Technologies like self-driving cars paired with transportation networks like Uber will pretty much kill the need to own a car in 25 to 30 years, Jamais Cascio, a futurist and senior fellow at the Institute for Ethics and Emerging Technologies, told Business Insider.
And that’s going to completely change how we think about cars.
“It is going to be a more cultural shift even more than a technological shift because we have this romantic culture around cars and we are going to look back at that in the same kind of wistful way that we looked back at the relationship people had with horses,” Cascio said.
“You will probably have school girls with all kinds of model cars around the room instead of model horses. You will have people who really enjoy personally owned cars, but for the same reason people own horses today. It’s not a utility, it’s something that is a romantic hobby.”
While it may be hard to think of parting with your car right now, the truth is, trading ownership for a service model may actually make more sense in the long term.
Cascio argues that the traditional car model, will become more or less obsolete because self-driving cars are simply more efficient. People won’t own cars because it makes more sense for them to use a network of self-driving cars that will show up on demand when needed.
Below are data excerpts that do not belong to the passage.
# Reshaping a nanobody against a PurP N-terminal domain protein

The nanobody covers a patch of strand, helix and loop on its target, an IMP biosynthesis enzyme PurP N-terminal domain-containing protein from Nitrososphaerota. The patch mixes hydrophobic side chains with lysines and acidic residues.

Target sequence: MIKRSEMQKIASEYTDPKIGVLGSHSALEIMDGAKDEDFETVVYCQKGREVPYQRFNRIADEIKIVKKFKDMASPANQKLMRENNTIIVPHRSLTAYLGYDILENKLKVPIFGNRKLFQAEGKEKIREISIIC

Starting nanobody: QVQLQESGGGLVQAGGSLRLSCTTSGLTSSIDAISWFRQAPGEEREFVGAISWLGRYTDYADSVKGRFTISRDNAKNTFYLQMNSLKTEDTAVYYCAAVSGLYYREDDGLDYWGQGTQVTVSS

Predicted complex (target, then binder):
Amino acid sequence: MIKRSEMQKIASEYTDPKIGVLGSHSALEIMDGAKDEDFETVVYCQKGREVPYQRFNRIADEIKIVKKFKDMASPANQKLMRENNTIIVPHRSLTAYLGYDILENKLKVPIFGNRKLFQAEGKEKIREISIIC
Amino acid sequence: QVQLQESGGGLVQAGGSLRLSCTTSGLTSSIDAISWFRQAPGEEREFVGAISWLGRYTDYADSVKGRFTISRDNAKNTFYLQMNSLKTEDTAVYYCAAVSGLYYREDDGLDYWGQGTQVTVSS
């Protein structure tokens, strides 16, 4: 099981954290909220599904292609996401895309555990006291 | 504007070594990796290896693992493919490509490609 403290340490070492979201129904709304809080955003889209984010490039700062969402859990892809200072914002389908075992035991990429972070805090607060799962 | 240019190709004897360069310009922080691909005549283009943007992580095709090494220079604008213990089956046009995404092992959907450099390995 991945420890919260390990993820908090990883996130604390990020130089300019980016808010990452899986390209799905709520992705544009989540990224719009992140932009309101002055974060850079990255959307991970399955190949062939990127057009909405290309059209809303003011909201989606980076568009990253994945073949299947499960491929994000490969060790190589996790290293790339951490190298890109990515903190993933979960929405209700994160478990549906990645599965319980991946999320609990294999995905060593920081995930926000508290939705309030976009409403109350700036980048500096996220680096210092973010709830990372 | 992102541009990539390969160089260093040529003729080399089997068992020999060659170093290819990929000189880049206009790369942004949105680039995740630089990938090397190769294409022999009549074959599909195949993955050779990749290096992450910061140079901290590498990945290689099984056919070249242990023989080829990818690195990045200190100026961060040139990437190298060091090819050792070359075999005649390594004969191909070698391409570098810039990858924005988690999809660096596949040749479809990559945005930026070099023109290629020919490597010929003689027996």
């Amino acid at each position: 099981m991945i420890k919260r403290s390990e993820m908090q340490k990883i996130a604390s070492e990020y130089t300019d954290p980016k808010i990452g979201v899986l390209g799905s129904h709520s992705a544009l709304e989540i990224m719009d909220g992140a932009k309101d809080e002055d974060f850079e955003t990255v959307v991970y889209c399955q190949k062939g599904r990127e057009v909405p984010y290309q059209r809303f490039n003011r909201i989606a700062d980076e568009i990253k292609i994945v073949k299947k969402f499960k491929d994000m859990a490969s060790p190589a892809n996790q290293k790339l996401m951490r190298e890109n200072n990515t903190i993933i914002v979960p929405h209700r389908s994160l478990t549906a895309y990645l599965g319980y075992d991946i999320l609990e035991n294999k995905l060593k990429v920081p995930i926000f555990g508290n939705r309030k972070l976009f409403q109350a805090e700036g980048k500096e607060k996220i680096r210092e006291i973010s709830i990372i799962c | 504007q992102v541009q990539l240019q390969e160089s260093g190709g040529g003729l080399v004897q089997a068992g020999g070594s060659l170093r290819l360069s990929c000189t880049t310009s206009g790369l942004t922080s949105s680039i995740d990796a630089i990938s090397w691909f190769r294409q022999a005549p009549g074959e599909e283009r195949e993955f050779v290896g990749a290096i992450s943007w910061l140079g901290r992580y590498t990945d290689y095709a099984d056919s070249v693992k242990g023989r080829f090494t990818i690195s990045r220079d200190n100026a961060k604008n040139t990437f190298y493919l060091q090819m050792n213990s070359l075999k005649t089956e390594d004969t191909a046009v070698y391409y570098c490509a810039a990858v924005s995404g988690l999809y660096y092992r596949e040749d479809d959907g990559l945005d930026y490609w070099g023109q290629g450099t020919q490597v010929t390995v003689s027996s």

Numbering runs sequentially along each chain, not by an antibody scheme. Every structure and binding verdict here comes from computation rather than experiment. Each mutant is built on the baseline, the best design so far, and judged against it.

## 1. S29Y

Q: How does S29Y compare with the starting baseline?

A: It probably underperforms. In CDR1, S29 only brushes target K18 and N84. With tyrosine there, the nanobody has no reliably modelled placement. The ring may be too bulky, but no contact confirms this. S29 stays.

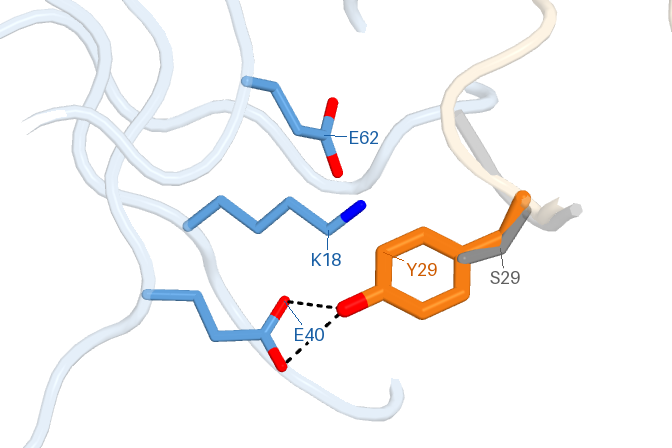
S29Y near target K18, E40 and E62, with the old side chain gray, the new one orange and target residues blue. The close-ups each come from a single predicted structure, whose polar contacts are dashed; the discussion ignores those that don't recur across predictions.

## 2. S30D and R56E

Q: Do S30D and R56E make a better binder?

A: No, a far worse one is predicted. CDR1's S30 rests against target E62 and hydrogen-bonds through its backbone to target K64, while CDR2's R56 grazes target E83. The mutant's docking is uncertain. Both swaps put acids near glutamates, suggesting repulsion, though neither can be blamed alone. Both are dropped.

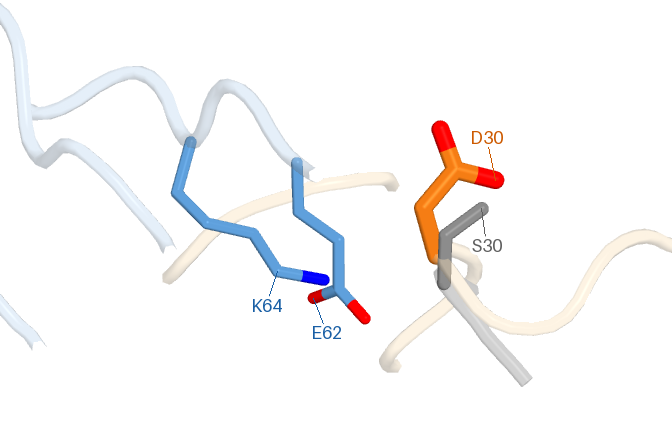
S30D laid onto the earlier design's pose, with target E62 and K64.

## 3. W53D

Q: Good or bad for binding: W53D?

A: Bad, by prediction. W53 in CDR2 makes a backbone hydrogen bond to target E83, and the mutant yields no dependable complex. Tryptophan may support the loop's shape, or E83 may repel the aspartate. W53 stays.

“It may not be the vehicle that brought to you where you are and you may not be in that vehicle later in the day, but transportation is a service that is almost without notice,” he said. “It’s individualized without being individually owned. It’s individual without being personal. It’s no more individual than a footpath. Or no more personal than a footpath. It’s just a tool.”
In just 15 years, by 2030, the self-driving car market is expected to reach a whopping $US87 billion, according to a recent report by Lux Research. Which helps explain why just about every car manufacturer is working on the technology as well a tech giants like Google and Uber.
While only a handful of states have passed laws addressing autonomous vehicles on the road, more than 10 states are currently considering legislation related to self-driving cars.
However, Cascio said that this sort of on-demand service model will likely be confined to regions like towns and cities. To travel from region to region, other advanced transportation systems like high-speed railways will be adopted.